**Provided records**.
Segment Open

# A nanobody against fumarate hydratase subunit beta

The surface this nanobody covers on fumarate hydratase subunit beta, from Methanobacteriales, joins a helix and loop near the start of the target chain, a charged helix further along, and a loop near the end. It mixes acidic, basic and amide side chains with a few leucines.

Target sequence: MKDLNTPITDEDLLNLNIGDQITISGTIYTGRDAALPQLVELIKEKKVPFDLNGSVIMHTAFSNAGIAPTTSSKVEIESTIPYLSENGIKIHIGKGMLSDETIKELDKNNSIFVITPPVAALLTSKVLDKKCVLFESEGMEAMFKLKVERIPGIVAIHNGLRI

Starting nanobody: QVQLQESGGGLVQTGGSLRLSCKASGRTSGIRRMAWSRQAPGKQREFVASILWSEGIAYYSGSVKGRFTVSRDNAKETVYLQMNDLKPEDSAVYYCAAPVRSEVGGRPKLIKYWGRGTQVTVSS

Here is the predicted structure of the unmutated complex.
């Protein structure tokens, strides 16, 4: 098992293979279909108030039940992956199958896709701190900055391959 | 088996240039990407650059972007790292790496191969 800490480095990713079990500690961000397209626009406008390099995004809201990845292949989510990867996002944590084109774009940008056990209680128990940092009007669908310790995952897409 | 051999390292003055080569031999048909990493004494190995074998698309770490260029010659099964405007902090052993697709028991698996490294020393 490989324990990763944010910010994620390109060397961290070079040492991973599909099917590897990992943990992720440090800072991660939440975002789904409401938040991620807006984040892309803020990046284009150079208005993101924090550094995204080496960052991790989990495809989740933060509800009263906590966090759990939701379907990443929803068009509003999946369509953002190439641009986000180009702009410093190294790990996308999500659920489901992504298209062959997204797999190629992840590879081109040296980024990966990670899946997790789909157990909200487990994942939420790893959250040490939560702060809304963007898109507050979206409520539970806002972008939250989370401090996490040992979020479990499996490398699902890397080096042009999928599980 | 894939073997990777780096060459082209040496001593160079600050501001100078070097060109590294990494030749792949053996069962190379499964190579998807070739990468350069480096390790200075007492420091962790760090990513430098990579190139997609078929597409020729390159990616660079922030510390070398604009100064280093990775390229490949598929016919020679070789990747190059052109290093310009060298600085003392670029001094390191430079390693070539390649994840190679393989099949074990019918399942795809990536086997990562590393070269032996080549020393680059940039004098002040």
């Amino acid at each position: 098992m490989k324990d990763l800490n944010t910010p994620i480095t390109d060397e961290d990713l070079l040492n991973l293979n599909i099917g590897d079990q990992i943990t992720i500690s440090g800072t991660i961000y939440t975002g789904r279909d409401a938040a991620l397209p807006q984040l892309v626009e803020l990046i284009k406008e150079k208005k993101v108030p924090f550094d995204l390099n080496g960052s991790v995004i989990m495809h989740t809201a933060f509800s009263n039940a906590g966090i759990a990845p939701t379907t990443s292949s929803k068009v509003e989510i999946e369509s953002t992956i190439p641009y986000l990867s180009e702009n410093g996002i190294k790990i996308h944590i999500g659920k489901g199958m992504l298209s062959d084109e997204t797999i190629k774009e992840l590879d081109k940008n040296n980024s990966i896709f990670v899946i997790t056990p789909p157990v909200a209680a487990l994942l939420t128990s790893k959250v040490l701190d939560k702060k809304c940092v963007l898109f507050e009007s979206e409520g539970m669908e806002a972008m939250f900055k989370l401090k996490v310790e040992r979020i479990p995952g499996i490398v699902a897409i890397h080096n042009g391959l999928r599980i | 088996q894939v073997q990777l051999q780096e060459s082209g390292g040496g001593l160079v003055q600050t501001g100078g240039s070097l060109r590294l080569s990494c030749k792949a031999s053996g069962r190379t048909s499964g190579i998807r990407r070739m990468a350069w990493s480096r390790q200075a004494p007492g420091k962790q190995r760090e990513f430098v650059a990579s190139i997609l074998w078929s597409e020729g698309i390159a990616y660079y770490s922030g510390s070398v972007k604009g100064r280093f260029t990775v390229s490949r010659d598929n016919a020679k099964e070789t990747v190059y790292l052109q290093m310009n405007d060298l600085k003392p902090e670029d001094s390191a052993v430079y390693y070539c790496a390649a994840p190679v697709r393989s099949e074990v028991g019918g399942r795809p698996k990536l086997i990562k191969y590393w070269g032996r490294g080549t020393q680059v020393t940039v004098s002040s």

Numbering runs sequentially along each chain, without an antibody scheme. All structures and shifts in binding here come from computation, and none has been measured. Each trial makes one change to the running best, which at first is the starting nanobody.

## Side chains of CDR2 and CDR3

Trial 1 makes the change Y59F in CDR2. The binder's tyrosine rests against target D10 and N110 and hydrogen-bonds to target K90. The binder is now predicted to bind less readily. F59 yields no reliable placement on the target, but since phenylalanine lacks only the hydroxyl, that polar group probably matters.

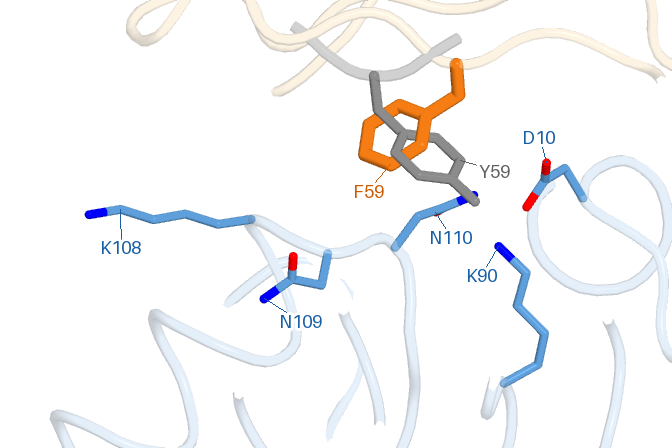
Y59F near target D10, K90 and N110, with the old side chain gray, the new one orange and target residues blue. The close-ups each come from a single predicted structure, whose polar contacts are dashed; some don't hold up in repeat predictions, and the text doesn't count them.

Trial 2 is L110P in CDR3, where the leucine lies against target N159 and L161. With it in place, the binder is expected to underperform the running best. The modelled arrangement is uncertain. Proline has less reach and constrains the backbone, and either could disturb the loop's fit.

Segment Closed
Segment Open

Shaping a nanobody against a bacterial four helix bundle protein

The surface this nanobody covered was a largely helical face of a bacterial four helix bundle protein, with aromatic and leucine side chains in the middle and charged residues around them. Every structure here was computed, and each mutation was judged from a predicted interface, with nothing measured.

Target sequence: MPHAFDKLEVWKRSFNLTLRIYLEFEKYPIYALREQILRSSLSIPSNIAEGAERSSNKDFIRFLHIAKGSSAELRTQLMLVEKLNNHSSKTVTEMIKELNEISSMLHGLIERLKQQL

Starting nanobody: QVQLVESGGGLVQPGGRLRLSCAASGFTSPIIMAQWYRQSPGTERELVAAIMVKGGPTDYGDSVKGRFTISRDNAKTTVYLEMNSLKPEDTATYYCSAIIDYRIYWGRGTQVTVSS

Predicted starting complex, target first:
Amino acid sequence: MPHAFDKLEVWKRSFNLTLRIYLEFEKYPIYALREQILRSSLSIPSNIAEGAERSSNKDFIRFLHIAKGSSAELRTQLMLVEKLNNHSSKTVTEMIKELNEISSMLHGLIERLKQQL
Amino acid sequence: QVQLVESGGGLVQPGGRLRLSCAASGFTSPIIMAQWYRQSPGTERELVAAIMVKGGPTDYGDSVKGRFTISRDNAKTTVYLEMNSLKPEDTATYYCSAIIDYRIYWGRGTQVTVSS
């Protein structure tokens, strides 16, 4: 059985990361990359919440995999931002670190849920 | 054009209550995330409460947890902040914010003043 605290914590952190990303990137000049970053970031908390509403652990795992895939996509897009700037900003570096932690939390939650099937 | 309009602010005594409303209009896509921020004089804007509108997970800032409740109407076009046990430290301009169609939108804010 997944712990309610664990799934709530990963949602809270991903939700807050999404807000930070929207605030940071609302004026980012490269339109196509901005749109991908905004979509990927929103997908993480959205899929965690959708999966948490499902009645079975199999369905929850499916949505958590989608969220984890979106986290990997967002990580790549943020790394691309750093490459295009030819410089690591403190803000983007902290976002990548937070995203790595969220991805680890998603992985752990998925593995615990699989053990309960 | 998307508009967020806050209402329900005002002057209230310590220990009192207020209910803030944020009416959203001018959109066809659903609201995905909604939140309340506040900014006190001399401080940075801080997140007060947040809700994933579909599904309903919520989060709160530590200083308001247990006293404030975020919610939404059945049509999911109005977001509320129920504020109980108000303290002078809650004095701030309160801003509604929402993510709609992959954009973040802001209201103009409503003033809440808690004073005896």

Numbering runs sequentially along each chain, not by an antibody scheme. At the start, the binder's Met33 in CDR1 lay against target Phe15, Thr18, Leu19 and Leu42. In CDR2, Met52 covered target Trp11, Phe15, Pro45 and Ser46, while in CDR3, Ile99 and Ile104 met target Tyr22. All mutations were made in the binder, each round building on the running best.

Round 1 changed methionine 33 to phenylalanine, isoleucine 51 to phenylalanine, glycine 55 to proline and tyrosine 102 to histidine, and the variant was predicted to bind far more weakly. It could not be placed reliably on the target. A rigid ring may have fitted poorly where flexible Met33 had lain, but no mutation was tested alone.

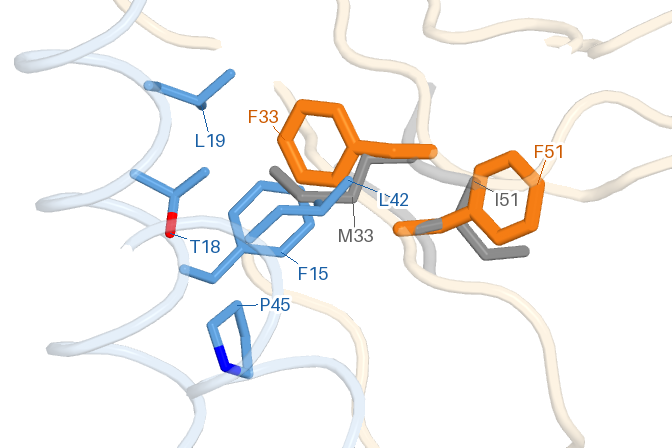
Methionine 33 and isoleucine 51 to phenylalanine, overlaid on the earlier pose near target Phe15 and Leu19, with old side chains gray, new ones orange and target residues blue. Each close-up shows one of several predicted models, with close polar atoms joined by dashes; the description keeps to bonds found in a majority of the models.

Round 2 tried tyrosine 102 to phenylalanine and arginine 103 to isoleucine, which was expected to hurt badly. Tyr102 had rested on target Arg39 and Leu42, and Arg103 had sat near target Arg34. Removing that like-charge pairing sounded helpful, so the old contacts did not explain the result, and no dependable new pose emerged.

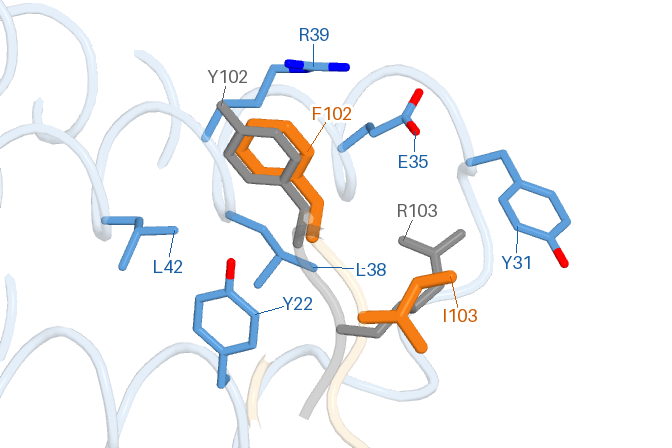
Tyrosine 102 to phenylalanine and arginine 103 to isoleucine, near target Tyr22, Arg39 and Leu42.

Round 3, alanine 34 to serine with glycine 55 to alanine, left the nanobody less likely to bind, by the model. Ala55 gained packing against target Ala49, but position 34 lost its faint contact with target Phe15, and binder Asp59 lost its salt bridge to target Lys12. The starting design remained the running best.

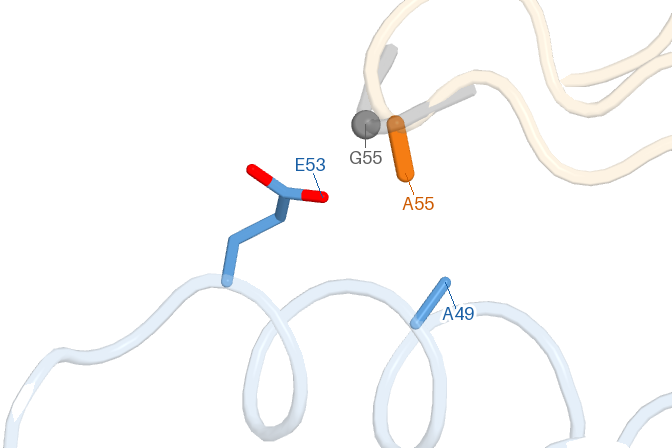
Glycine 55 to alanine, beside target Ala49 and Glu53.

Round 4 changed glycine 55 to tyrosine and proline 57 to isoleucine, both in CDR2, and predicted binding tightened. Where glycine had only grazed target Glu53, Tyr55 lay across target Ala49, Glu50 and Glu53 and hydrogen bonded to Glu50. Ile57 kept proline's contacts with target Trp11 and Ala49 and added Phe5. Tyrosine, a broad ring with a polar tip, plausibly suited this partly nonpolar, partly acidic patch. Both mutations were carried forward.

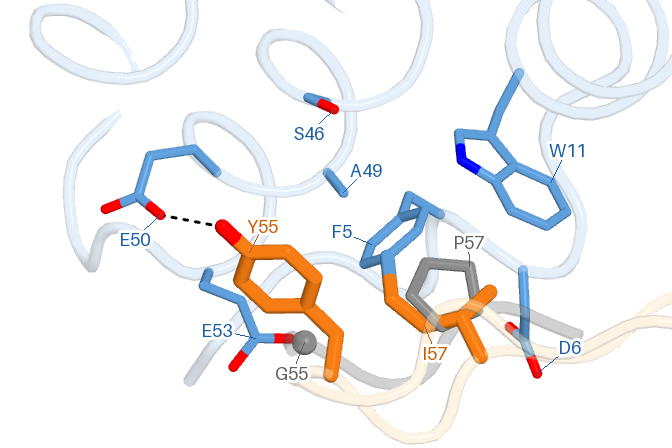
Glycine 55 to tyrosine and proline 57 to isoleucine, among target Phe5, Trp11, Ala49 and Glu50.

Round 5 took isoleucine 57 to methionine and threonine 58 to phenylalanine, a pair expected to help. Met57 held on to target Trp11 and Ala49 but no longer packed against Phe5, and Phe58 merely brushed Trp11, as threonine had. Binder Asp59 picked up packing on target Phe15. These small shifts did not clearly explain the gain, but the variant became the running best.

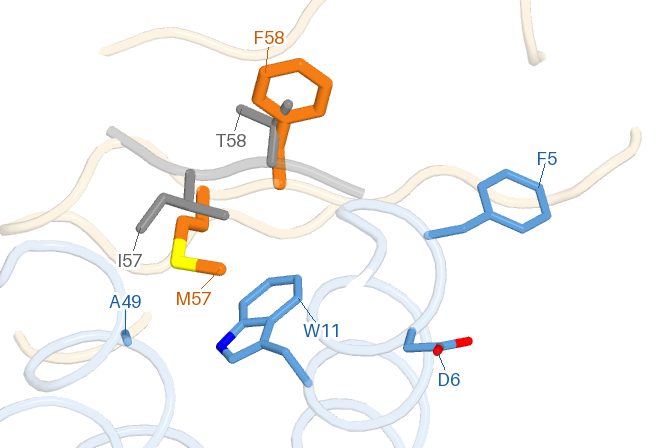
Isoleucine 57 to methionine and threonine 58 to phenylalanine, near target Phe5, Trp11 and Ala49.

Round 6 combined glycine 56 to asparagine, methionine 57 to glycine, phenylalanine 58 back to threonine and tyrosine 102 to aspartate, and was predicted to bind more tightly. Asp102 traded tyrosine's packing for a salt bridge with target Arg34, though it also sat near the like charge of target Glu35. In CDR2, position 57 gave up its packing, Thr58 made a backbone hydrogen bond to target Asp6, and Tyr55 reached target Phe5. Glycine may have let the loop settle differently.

Segment Closed

**Task item**.
Taking the listing above as the source, transcribe only the lines starting at the line with "16, 4: 059985990361990359919440995999931002670190849920" and going through the line with "Numbering runs sequentially along each chain, not", unaltered and with both ends included.

**Result**.
């Protein structure tokens, strides 16, 4: 059985990361990359919440995999931002670190849920 | 054009209550995330409460947890902040914010003043 605290914590952190990303990137000049970053970031908390509403652990795992895939996509897009700037900003570096932690939390939650099937 | 309009602010005594409303209009896509921020004089804007509108997970800032409740109407076009046990430290301009169609939108804010 997944712990309610664990799934709530990963949602809270991903939700807050999404807000930070929207605030940071609302004026980012490269339109196509901005749109991908905004979509990927929103997908993480959205899929965690959708999966948490499902009645079975199999369905929850499916949505958590989608969220984890979106986290990997967002990580790549943020790394691309750093490459295009030819410089690591403190803000983007902290976002990548937070995203790595969220991805680890998603992985752990998925593995615990699989053990309960 | 998307508009967020806050209402329900005002002057209230310590220990009192207020209910803030944020009416959203001018959109066809659903609201995905909604939140309340506040900014006190001399401080940075801080997140007060947040809700994933579909599904309903919520989060709160530590200083308001247990006293404030975020919610939404059945049509999911109005977001509320129920504020109980108000303290002078809650004095701030309160801003509604929402993510709609992959954009973040802001209201103009409503003033809440808690004073005896």

Numbering runs sequentially along each chain, not by an antibody scheme. At the start, the binder's Met33 in CDR1 lay against target Phe15, Thr18, Leu19 and Leu42. In CDR2, Met52 covered target Trp11, Phe15, Pro45 and Ser46, while in CDR3, Ile99 and Ile104 met target Tyr22. All mutations were made in the binder, each round building on the running best.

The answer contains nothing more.